We used 5% formaldehyde after trying different cell fixatives, since following permeabilization with Nonidet P-40 it gives a more definitive staining of CMV pp65-positive cells and better reproducibility of positive cell yield than the use of methanol and acetone as cell fixatives (3). Immunoperoxidase staining is used in the original assay described by Van der Bij et al. (14). Other staining techniques such as staining with the avidin-biotin peroxidase complex, immunofluorescence staining, and two-cycle APAAP have been reported to confer increased sensitivity, reduced levels of false-positive or high background staining due to endogenous leukocyte peroxidase (2, 5). In particular, Gerna et al. (5) reported better results with IF staining than with immunoperoxidase, avidin-biotin peroxidase, or APAAP staining (5). We have found similar staining results with IF and two-cycle APAAP. However, the latter involves more reagents and incubation steps and is thus more cumbersome and prone to interassay variations.

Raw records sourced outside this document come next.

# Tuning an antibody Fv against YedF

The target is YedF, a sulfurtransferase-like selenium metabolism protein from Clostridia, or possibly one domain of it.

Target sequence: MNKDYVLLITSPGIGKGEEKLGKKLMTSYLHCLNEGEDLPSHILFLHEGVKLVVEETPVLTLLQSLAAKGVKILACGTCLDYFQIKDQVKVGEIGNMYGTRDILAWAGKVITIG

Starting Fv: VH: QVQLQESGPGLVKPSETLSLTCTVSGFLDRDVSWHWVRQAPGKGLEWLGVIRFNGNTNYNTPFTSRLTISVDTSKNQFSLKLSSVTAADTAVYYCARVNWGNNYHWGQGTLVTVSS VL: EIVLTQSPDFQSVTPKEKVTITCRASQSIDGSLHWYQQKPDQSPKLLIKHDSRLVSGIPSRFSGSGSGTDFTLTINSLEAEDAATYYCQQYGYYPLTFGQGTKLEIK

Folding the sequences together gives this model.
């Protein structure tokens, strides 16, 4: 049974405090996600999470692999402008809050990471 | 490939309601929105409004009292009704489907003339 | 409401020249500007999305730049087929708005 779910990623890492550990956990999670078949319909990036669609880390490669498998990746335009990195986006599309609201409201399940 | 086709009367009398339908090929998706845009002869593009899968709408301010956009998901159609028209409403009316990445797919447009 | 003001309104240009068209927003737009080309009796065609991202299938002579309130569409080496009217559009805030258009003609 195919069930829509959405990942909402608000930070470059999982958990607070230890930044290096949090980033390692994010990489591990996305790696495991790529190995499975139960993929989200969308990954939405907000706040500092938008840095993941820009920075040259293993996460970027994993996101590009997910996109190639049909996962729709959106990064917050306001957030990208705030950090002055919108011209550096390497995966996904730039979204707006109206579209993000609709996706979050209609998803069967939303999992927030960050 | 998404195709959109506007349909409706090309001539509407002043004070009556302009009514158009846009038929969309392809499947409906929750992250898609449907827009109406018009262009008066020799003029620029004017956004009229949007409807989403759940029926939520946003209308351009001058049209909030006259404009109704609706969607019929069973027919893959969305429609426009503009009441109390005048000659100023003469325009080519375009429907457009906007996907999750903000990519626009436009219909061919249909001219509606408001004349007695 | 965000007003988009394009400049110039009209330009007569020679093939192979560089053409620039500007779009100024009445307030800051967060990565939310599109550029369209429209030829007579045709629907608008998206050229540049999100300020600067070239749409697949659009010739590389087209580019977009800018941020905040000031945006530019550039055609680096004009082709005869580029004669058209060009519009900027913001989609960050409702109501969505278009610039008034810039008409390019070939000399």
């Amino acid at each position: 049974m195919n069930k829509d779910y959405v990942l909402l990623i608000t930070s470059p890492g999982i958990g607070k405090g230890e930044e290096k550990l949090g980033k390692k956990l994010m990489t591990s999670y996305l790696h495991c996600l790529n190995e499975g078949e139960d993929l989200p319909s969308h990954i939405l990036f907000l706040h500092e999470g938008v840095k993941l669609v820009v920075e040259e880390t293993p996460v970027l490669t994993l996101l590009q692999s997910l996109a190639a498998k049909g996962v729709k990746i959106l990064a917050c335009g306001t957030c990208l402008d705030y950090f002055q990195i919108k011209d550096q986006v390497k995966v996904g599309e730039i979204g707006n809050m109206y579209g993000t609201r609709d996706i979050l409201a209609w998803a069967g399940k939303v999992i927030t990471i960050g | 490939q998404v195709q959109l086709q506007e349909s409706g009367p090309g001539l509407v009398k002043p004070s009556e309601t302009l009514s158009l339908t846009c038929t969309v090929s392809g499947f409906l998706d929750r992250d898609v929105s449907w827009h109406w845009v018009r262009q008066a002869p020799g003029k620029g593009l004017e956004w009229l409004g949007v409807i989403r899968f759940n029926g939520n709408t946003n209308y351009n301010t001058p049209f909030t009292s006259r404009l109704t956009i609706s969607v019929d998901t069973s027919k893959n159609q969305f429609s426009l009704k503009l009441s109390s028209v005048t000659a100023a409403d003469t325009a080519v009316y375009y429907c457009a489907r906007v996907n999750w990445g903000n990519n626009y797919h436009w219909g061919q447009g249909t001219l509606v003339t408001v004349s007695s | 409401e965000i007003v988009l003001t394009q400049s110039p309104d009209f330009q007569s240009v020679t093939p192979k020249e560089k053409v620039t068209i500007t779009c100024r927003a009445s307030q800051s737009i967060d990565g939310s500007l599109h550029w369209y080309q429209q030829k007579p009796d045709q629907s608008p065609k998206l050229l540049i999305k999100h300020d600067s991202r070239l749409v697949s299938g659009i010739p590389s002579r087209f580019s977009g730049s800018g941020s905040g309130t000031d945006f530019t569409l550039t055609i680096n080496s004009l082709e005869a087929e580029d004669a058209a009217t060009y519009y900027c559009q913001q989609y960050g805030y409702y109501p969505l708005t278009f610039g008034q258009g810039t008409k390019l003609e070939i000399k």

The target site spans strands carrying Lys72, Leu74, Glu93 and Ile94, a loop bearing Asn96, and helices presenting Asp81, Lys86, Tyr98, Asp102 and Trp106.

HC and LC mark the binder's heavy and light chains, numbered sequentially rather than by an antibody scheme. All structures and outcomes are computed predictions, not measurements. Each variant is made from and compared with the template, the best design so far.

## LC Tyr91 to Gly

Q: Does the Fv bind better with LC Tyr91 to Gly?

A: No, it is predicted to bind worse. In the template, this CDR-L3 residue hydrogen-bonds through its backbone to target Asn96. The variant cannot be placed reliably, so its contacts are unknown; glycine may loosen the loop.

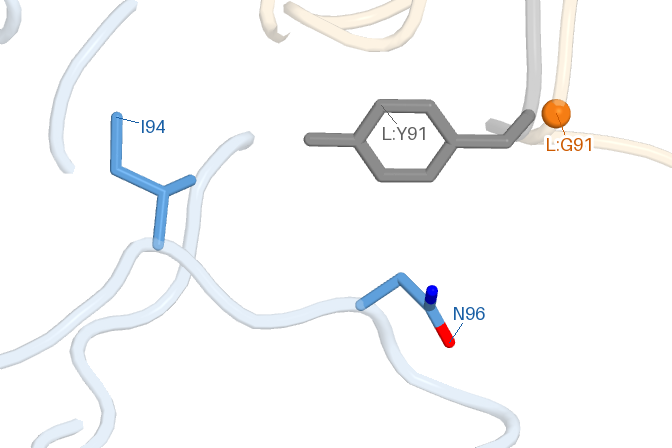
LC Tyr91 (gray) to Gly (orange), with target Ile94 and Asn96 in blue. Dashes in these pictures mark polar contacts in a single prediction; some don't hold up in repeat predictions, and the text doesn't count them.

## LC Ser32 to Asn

We conclude that while assays for CMV pp65 antigenemia by the DL-IF and DS-APAAP methodologies give comparable results, the DL-IF modification is preferred since it is less tedious, involving fewer steps and reagents, and costs about one-third less. Of particular importance is the fact that the DL-IF modification can give the result within 3 h. The rapidity of diagnosis and the capacity for the technician to handle more samples with the DL-IF modification offer distinct advantages for the clinical management of patients with suspected CMV disease.